═════ The data

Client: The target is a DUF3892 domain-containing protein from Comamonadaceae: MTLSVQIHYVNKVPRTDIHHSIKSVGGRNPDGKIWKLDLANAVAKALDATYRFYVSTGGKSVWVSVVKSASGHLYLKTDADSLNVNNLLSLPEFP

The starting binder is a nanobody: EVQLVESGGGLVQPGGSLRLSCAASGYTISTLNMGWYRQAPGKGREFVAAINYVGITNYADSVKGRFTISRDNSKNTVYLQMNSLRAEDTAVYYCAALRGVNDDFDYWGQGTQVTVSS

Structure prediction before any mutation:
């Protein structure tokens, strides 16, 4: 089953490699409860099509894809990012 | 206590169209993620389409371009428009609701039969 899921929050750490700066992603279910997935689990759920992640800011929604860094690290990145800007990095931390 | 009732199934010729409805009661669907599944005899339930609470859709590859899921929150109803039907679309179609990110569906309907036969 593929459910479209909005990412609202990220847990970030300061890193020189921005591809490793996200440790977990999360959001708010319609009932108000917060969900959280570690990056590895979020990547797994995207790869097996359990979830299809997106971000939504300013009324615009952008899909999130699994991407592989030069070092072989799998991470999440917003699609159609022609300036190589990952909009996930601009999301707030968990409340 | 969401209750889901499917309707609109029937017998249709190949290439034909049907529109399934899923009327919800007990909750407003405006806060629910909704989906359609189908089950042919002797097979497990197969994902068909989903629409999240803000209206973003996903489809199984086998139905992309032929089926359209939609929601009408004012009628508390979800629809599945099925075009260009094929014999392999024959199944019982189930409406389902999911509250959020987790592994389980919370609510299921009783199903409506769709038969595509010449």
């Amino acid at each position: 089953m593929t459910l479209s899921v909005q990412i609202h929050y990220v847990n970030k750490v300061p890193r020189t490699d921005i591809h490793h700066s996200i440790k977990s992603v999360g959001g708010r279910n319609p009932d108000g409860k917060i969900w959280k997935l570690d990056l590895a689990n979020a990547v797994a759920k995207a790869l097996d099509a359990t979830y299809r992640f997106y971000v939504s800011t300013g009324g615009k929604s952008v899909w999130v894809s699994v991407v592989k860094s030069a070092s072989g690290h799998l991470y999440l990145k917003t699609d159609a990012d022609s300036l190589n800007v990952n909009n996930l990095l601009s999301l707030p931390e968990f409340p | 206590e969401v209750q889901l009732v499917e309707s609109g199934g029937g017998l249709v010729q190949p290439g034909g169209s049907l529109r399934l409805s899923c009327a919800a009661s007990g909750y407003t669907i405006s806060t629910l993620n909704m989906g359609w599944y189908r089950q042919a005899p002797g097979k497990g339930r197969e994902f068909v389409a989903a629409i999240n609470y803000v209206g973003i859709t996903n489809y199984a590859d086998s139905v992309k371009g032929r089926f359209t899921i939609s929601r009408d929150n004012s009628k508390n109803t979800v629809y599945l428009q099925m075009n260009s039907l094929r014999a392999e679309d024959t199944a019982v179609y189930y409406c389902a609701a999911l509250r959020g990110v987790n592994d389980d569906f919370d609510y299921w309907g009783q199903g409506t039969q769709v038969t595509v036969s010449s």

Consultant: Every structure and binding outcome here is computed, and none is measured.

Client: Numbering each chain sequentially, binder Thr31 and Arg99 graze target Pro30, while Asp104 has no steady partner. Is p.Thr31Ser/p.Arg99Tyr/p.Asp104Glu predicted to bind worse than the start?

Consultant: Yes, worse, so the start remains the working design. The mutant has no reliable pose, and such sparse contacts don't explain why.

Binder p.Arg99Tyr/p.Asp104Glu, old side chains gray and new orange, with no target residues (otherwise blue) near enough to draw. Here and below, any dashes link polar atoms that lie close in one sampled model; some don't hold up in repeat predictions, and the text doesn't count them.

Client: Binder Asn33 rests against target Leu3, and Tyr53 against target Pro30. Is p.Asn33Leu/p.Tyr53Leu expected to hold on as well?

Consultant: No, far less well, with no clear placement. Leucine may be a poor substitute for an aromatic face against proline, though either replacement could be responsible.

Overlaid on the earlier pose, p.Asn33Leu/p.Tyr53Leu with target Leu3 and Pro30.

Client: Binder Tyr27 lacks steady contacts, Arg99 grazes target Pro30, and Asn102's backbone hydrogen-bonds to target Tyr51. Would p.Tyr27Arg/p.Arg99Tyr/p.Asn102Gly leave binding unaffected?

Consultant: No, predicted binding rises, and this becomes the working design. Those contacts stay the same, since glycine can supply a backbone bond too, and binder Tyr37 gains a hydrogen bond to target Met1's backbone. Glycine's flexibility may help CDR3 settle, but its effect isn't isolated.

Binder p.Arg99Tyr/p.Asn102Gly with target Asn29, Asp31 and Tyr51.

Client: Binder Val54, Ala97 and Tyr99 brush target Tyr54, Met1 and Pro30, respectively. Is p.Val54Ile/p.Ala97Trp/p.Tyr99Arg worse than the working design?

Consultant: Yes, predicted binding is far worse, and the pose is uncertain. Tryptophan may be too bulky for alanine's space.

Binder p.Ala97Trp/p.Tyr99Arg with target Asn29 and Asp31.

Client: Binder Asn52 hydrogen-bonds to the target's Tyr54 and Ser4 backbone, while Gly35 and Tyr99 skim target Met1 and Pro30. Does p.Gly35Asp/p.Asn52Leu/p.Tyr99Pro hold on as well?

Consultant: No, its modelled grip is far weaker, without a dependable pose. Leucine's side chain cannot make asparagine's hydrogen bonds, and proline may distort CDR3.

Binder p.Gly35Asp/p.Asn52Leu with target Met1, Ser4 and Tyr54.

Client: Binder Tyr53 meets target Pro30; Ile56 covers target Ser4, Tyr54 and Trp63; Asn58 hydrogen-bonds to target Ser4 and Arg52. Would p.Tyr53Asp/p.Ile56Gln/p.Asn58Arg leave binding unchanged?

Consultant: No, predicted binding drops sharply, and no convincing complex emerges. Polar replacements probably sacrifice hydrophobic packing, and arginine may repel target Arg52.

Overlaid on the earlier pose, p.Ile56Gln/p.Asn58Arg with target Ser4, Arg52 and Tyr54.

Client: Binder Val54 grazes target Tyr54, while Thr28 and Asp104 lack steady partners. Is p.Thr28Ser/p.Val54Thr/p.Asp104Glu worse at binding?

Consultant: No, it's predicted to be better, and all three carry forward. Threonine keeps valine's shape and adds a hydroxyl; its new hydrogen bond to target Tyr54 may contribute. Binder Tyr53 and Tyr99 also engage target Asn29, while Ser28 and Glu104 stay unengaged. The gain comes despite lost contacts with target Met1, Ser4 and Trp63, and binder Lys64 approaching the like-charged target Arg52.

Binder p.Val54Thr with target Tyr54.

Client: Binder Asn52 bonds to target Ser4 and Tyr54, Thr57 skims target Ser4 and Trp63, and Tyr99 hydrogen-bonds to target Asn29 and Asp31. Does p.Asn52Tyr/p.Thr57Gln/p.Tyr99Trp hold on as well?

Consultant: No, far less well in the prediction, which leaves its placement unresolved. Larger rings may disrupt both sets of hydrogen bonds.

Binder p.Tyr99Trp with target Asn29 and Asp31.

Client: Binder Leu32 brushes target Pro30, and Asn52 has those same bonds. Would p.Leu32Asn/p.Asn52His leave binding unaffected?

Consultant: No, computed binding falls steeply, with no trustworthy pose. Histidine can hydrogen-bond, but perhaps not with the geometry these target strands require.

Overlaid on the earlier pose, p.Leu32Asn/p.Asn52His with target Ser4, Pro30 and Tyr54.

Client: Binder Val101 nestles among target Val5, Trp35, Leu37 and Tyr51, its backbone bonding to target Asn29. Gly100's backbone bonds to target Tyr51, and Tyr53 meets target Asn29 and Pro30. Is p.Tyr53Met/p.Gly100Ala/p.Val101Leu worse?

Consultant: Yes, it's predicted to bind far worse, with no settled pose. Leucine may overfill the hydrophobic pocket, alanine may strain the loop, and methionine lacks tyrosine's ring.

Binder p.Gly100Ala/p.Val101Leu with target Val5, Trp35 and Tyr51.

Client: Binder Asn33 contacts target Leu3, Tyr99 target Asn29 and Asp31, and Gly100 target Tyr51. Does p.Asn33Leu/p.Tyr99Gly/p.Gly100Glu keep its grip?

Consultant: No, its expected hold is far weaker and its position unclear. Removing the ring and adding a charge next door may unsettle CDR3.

══════════

▶ [Problem statement] Count every line in the entries above where the word "against" appears; respond with the number alone.

▶ [Answer for this exercise] 2